What you should do: Repeat the span of the entries below that starts at the line with "The first candidate" and ends at the line with "Again from the", nothing more. Skip the pictures.

Entries shown:
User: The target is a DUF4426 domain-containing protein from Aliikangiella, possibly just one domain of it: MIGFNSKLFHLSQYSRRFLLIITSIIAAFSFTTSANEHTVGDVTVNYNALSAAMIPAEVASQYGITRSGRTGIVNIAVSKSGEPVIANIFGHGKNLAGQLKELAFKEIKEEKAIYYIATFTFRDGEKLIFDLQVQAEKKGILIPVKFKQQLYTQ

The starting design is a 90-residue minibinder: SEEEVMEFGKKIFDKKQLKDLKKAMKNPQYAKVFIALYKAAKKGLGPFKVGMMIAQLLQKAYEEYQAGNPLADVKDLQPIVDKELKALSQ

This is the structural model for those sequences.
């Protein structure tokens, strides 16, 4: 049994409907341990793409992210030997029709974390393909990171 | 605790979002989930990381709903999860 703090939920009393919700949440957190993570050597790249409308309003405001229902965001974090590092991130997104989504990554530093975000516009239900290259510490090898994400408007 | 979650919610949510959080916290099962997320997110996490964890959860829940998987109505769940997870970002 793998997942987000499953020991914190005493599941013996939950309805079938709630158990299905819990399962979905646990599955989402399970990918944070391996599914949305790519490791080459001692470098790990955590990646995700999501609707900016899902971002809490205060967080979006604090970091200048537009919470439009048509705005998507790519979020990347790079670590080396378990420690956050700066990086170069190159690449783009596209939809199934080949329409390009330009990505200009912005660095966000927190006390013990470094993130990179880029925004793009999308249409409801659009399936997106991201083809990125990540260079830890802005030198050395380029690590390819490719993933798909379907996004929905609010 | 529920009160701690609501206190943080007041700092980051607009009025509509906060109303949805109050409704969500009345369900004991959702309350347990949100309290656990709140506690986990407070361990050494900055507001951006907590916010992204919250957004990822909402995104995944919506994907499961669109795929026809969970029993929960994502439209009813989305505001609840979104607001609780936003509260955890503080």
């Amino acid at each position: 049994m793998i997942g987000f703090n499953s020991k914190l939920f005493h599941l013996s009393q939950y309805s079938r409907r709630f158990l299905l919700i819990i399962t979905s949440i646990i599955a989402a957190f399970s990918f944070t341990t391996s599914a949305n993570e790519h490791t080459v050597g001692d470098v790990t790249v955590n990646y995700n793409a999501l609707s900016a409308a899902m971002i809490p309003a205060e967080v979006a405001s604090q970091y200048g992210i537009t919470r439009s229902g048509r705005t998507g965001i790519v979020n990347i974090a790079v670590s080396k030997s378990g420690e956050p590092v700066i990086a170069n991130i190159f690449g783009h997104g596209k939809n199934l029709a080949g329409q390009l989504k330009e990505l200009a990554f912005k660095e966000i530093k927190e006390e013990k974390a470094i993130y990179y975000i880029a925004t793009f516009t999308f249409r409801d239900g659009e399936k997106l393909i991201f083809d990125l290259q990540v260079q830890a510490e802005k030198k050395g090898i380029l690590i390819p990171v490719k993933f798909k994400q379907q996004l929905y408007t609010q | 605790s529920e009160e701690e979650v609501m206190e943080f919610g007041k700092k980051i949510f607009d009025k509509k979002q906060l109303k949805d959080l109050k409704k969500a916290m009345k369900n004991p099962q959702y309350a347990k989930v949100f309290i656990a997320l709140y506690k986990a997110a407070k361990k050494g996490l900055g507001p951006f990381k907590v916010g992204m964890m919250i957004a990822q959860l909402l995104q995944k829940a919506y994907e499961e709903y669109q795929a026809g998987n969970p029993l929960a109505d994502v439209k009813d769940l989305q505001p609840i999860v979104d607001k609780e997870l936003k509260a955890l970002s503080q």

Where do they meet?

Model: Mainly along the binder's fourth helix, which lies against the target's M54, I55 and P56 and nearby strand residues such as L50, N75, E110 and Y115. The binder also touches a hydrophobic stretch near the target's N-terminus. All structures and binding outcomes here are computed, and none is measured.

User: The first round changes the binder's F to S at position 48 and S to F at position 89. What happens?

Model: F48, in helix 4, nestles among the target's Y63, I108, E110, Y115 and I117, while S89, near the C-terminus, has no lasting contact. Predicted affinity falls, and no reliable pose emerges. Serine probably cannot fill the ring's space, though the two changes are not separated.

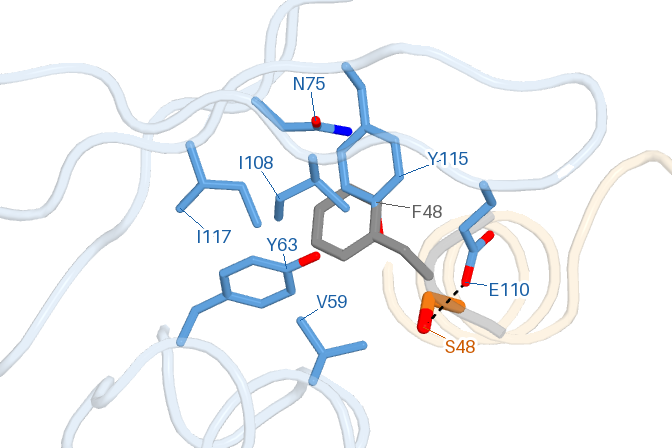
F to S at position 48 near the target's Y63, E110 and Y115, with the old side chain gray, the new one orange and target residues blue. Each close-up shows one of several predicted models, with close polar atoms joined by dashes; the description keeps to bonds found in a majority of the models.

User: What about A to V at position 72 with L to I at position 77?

---

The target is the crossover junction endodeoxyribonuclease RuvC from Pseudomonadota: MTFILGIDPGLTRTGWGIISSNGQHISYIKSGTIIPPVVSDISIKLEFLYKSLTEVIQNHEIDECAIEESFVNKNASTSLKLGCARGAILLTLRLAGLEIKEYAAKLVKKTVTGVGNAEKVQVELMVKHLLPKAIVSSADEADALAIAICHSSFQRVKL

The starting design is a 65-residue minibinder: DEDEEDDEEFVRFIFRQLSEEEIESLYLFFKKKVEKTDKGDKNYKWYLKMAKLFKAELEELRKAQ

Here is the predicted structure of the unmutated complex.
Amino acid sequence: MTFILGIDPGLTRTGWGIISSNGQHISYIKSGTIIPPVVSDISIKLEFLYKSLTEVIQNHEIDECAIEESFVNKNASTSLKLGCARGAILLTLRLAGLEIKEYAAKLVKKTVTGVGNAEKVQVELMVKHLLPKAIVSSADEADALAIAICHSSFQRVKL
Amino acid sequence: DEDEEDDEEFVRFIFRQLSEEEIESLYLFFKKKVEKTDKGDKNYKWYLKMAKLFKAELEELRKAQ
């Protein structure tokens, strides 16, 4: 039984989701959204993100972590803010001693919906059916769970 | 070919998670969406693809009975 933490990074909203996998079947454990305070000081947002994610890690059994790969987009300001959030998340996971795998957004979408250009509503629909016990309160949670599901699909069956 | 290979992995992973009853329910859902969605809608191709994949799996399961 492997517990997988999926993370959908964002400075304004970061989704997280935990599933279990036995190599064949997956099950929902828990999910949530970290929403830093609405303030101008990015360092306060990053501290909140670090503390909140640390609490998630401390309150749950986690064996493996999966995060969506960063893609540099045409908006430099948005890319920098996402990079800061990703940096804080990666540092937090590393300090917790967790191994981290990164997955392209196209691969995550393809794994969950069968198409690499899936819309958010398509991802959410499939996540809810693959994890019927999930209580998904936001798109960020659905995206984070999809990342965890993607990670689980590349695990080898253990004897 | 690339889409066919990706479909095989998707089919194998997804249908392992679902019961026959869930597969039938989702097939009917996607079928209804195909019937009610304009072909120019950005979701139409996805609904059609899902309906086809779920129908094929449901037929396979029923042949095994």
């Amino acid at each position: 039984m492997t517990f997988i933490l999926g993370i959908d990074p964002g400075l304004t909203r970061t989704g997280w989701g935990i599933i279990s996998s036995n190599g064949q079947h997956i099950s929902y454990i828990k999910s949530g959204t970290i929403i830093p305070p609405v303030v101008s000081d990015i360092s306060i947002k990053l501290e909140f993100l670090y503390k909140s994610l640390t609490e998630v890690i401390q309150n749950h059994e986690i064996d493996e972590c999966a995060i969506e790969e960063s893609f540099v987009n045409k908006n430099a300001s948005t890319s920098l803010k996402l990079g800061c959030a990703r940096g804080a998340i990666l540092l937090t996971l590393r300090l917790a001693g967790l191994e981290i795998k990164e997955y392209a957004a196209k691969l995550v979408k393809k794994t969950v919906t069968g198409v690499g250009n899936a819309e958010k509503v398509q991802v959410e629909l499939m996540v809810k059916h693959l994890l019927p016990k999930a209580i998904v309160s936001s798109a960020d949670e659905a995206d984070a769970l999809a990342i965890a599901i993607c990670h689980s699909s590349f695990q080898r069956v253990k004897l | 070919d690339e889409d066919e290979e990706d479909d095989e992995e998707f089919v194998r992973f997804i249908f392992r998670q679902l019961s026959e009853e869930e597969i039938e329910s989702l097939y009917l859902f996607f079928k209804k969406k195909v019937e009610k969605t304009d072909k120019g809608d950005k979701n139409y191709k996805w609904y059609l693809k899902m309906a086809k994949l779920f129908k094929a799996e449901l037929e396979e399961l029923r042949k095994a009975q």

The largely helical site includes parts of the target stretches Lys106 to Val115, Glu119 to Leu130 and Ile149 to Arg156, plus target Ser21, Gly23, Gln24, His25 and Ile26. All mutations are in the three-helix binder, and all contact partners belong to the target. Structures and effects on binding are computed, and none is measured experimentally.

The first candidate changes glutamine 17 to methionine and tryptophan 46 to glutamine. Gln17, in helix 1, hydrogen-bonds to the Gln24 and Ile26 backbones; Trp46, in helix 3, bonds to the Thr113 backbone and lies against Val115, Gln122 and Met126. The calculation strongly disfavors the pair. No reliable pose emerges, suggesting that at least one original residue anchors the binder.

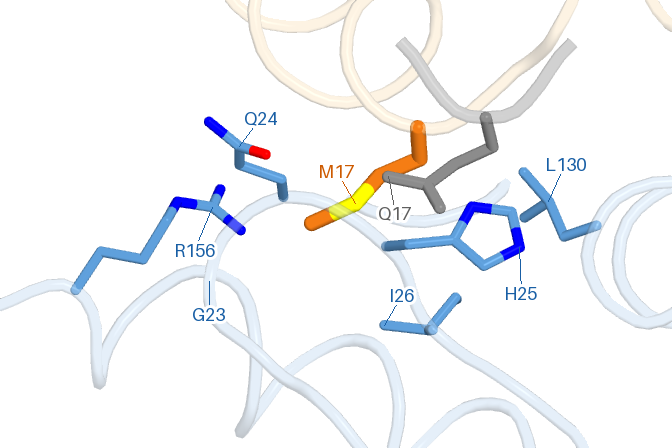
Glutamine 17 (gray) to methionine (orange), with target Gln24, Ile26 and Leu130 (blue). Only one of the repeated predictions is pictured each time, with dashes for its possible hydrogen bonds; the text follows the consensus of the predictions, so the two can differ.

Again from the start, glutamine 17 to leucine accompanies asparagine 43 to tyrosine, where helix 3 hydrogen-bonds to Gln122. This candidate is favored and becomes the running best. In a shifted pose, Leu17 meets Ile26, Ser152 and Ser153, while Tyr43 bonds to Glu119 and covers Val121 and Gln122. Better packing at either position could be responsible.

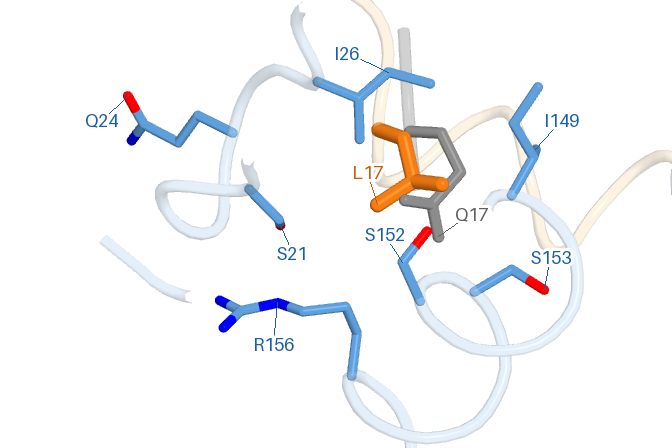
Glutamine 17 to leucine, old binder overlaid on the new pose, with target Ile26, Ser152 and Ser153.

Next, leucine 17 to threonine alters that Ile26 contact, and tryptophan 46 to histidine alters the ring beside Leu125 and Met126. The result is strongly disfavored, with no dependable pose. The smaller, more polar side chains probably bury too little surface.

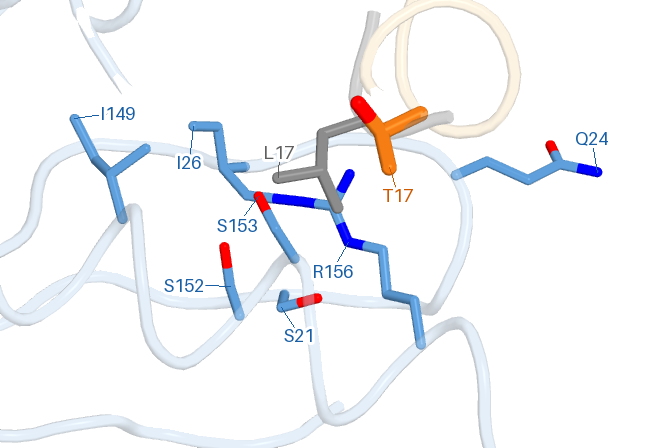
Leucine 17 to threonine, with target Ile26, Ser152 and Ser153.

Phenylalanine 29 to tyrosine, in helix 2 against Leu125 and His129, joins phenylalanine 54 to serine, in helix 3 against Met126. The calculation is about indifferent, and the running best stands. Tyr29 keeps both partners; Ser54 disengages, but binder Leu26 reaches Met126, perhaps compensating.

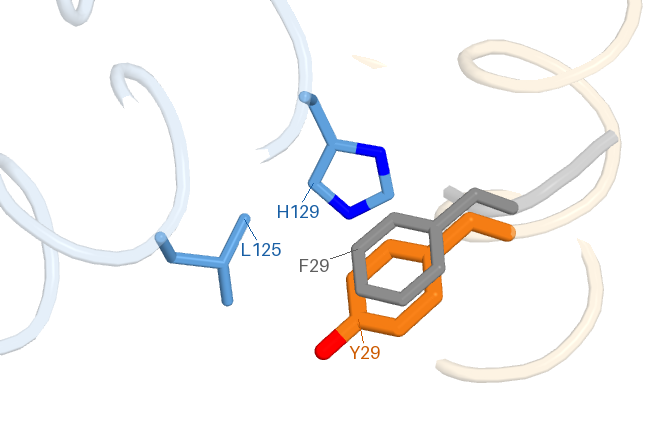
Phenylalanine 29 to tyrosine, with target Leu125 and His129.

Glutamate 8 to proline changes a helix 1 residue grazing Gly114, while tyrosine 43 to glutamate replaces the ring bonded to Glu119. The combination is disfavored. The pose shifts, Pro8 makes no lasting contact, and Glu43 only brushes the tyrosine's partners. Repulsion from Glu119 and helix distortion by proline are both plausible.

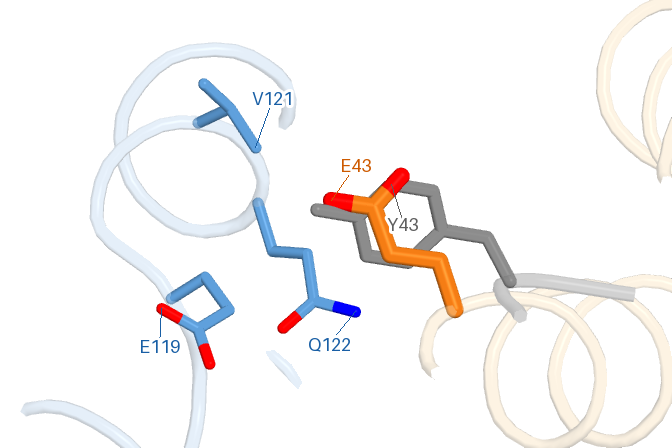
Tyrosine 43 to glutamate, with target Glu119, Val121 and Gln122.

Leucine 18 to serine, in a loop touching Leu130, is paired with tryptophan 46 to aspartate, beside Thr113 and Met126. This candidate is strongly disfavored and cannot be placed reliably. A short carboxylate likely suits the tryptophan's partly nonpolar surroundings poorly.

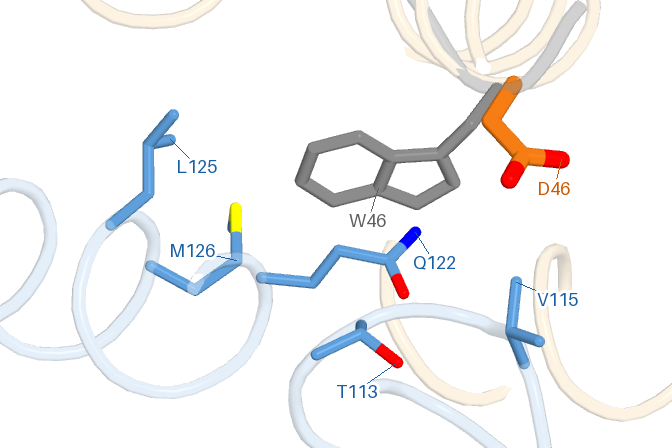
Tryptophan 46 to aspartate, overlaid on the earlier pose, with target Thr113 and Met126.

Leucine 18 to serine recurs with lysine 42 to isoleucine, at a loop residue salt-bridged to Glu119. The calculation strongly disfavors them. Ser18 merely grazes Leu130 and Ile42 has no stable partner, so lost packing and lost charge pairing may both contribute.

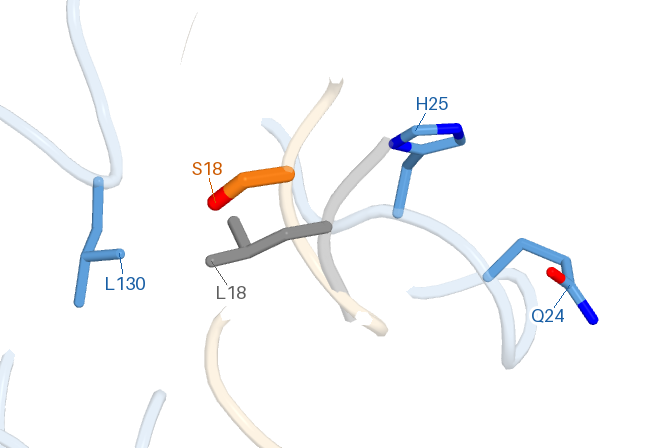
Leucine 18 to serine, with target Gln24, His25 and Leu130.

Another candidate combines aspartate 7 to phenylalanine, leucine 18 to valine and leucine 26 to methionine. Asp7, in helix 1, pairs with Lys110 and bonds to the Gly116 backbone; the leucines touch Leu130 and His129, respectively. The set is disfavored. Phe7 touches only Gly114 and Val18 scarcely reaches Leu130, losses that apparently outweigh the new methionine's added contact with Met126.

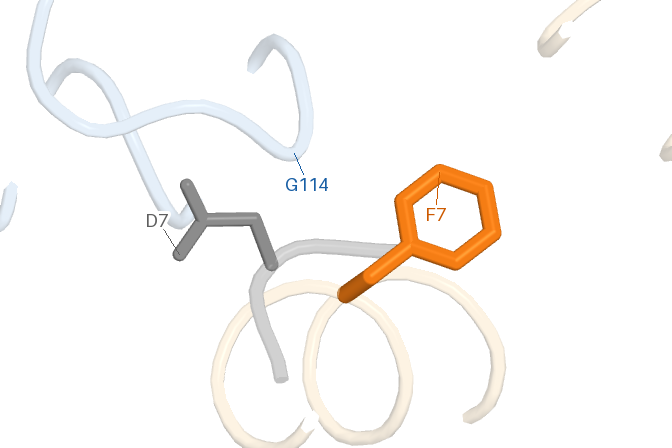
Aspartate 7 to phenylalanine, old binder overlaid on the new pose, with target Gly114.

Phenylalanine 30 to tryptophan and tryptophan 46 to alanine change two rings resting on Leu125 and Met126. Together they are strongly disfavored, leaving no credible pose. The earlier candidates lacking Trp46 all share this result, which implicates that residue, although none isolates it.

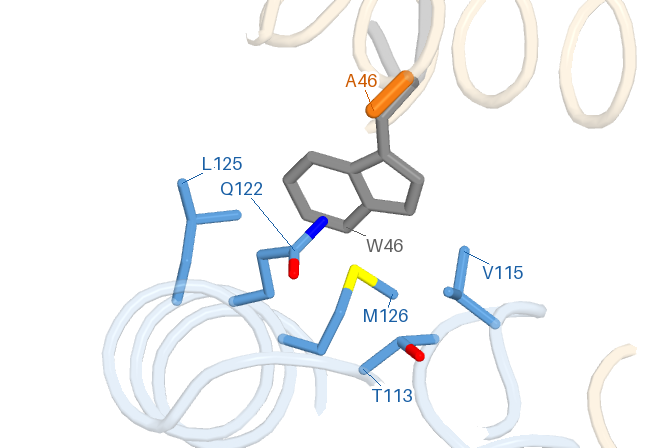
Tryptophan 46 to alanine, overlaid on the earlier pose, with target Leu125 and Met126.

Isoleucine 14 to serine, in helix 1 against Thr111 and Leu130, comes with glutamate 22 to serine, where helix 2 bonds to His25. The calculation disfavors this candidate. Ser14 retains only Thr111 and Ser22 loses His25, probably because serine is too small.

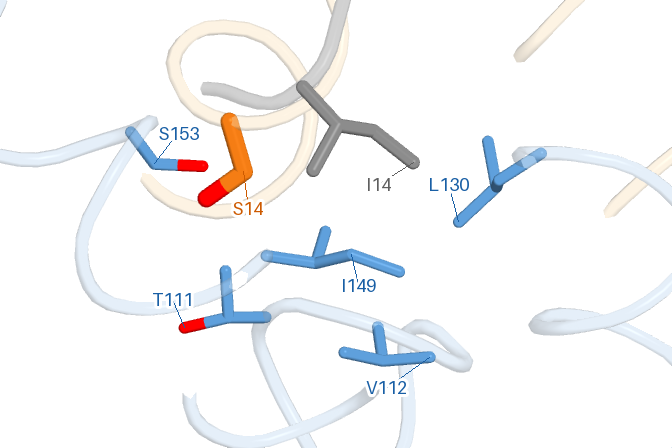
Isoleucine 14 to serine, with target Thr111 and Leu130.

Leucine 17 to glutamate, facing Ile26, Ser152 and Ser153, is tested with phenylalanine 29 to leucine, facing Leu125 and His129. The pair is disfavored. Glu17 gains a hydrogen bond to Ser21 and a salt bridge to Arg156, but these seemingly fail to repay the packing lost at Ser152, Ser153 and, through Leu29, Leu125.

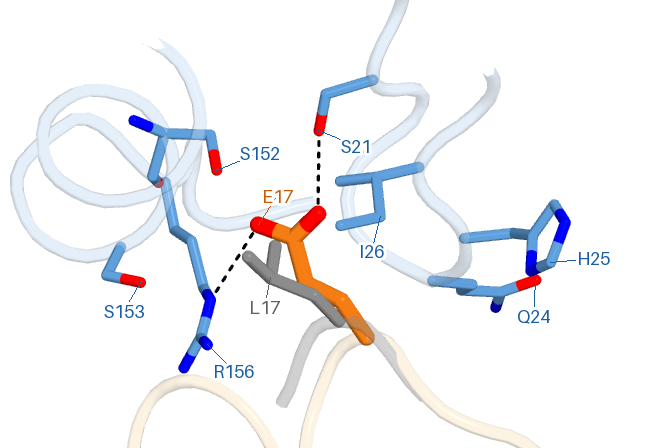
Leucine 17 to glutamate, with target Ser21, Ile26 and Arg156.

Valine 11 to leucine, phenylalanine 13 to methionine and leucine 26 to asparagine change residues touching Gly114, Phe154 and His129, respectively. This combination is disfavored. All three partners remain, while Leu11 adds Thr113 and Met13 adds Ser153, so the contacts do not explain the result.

Solution for this task:
The first candidate changes glutamine 17 to methionine and tryptophan 46 to glutamine. Gln17, in helix 1, hydrogen-bonds to the Gln24 and Ile26 backbones; Trp46, in helix 3, bonds to the Thr113 backbone and lies against Val115, Gln122 and Met126. The calculation strongly disfavors the pair. No reliable pose emerges, suggesting that at least one original residue anchors the binder.

Glutamine 17 (gray) to methionine (orange), with target Gln24, Ile26 and Leu130 (blue). Only one of the repeated predictions is pictured each time, with dashes for its possible hydrogen bonds; the text follows the consensus of the predictions, so the two can differ.

Again from the start, glutamine 17 to leucine accompanies asparagine 43 to tyrosine, where helix 3 hydrogen-bonds to Gln122. This candidate is favored and becomes the running best. In a shifted pose, Leu17 meets Ile26, Ser152 and Ser153, while Tyr43 bonds to Glu119 and covers Val121 and Gln122. Better packing at either position could be responsible.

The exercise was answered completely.